Emergent properties of confined, quasi-1-dimensional transition metal chalcogenides
Physics, University of California at Berkeley
Coauthors: Thang Pham1, Sehoon Oh2, Alex Zettl2, Peter Ercius3, Marvin L. Cohen3, Chengyu Song3
1MIT; 2UC Berkeley; 3Berkeley Lab
Confining intrinsically low-dimensional materials, such as van der Waals (vdW) bonded quasi-two-dimensional compounds (exemplified by graphite, hexagonal boron nitride, and transition metal dichalcogenides) and quasi-one-dimensional vdW compounds (exemplified by transition-metal trichalcogenides (TMT)), down to “atomic thinness” can result in various degrees of additional size quantization which greatly influences their electrical, optical, magnetic, thermal, and mechanical properties. However, the instability of quasi-1-D vdW materials at “atomic thinness” has hindered the progress of isolating and studying their properties. Here, we report advancements in the synthesis and structural characterization of TMT and related structures within the hollow cores of multiwall carbon nanotubes (MWCNT). The MWCNT sheath simultaneously confines the chains, prevents oxidation in air environments, and facilitates characterization via scanning transmission electron microscopy. Together with complementary density functional theory calculations, we have found several emergent phenomena in these confined structures.

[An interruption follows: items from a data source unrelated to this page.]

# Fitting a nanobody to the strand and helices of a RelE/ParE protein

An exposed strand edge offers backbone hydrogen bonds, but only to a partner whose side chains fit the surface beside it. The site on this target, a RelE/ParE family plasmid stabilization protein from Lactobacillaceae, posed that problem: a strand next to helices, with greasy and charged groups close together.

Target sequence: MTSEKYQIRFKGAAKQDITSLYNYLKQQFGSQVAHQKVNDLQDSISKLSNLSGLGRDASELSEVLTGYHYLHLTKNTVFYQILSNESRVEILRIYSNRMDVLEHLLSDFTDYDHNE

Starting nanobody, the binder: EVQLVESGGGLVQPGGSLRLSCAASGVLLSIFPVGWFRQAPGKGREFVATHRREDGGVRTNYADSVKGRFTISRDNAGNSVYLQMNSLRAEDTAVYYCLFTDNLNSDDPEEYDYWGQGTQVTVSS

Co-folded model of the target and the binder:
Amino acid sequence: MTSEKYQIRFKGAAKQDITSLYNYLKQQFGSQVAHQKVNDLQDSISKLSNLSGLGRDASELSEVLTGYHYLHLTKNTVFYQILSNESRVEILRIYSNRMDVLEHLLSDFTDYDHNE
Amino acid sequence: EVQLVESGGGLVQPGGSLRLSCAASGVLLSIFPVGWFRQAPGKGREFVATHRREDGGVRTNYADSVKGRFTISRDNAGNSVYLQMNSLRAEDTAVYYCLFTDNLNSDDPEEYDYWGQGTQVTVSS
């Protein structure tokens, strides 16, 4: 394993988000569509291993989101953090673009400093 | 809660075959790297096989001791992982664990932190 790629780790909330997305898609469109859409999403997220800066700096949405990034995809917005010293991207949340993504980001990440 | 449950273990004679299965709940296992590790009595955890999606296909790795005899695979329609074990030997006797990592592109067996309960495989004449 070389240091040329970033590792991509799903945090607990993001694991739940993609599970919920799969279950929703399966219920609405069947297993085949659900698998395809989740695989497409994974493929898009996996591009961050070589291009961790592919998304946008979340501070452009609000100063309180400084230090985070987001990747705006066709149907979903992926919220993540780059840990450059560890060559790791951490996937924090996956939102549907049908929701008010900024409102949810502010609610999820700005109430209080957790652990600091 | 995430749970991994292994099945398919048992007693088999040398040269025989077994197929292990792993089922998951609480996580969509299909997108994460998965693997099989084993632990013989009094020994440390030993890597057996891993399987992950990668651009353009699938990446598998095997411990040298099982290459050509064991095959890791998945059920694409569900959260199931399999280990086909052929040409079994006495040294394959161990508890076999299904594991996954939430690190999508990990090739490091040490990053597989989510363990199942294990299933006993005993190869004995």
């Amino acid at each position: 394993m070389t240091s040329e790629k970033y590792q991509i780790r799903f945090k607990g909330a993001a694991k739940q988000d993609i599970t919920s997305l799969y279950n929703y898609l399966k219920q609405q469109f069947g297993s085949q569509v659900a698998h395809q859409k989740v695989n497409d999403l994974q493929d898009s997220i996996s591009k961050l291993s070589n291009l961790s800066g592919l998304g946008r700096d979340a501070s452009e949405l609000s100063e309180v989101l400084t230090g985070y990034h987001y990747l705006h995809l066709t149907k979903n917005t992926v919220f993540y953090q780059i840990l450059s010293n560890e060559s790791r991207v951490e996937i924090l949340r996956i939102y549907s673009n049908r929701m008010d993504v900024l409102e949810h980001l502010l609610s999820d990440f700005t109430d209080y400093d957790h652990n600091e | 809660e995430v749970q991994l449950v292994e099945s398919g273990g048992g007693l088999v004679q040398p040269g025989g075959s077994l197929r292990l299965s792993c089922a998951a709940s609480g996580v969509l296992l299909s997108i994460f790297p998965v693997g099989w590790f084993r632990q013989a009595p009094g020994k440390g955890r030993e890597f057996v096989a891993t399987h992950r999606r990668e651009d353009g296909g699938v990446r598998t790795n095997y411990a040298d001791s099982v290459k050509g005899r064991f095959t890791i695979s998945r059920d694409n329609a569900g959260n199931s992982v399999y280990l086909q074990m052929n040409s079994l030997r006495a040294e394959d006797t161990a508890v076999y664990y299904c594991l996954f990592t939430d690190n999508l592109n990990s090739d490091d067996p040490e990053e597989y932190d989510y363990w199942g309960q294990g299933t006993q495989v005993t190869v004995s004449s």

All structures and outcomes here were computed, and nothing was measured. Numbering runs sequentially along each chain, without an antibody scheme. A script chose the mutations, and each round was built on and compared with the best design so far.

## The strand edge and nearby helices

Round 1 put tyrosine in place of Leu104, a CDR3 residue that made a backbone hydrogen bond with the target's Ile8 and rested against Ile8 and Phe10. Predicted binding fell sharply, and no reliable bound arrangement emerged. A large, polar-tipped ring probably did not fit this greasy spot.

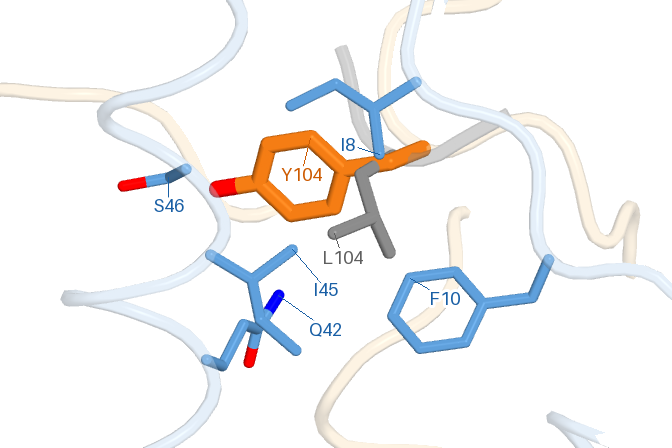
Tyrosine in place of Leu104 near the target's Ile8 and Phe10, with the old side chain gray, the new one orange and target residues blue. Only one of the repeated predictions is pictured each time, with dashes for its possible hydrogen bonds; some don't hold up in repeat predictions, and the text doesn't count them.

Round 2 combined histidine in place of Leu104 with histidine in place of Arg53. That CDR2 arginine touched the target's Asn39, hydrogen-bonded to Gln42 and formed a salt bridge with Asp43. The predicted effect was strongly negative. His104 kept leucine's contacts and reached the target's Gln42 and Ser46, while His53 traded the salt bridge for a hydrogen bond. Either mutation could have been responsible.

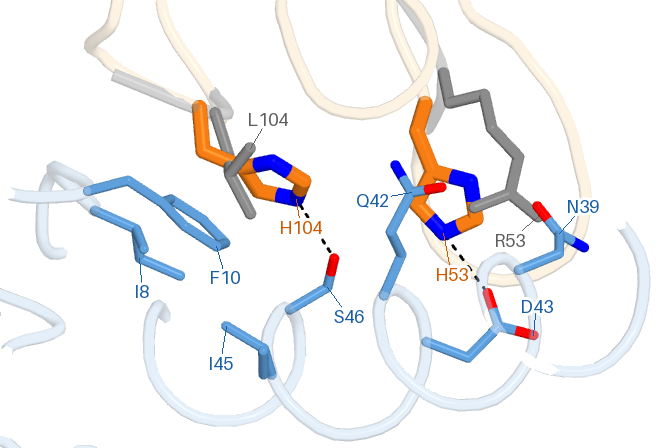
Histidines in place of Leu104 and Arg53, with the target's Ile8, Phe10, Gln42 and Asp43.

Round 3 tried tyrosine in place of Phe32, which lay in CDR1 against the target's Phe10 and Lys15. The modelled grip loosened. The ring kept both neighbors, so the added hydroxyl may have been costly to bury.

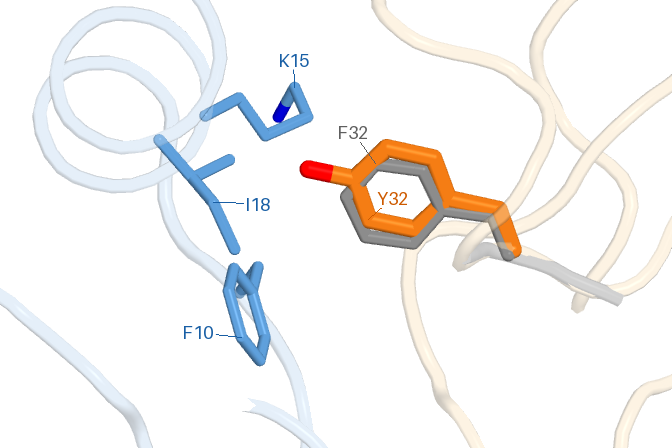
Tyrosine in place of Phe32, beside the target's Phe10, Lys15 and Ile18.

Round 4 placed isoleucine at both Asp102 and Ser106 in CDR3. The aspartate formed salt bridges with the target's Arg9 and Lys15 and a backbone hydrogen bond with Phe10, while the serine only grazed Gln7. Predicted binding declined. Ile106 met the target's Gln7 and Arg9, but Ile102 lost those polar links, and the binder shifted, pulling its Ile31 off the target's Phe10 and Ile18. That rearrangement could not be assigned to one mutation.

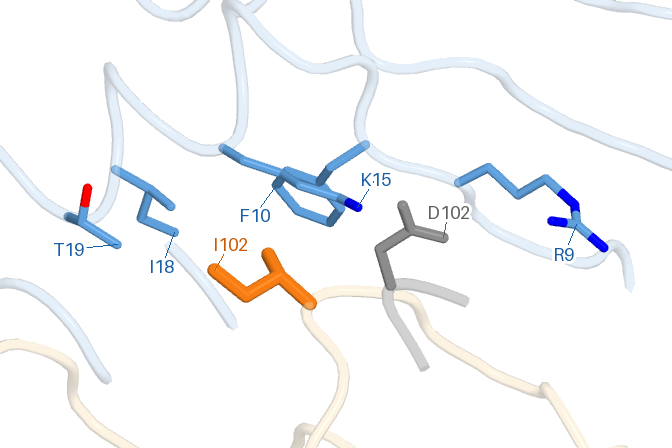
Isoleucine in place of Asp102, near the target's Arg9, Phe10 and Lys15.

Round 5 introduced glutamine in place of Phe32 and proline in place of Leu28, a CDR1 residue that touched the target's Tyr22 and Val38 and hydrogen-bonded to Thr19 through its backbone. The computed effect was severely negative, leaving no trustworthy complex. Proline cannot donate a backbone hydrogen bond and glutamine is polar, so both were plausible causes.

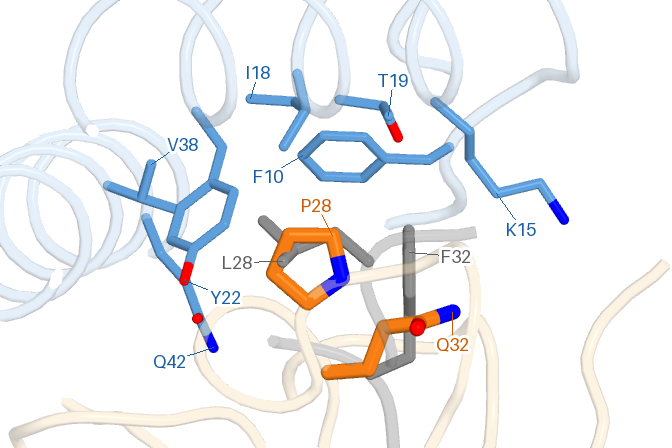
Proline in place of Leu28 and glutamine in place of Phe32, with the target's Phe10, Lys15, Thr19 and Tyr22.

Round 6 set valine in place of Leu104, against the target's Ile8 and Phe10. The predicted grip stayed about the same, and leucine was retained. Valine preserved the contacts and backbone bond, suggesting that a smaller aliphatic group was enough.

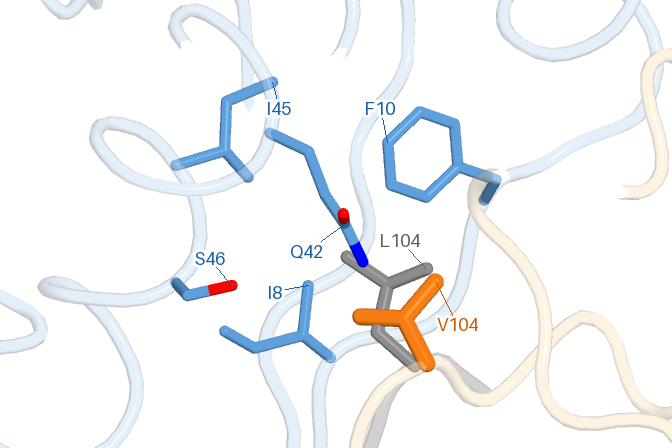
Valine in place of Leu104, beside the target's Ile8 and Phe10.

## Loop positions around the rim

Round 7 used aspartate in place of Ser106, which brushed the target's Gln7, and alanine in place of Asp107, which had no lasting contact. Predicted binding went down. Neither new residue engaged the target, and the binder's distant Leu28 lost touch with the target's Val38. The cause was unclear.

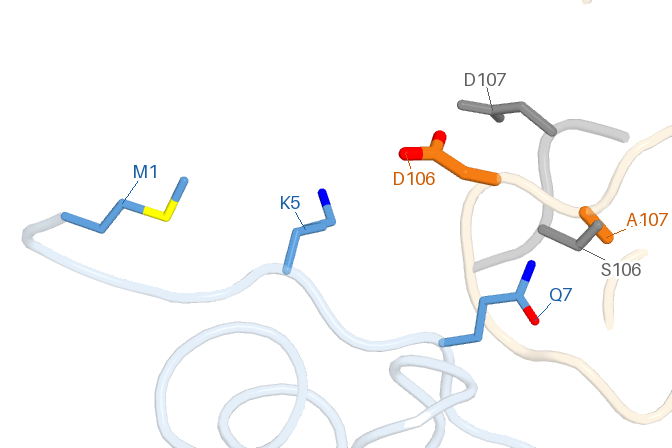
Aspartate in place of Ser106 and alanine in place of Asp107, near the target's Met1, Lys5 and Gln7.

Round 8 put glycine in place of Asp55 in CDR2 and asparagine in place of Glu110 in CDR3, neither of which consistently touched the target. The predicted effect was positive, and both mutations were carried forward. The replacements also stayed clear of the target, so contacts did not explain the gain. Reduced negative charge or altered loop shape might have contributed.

NbSe3 reveals static and dynamic structural torsional waves, HfTe3 undergoes a trigonal prismatic rocking distortion concomitant with a metal-insulator transition, and Hf2Te9, a heretofore unknown vdW-bonded segmented linear chain, shows an emergence of topologically nontrivial spin-polarized states. These initial studies lay the groundwork necessary to study material systems at their fundamental limits and highlights the emergent properties waiting to be uncovered.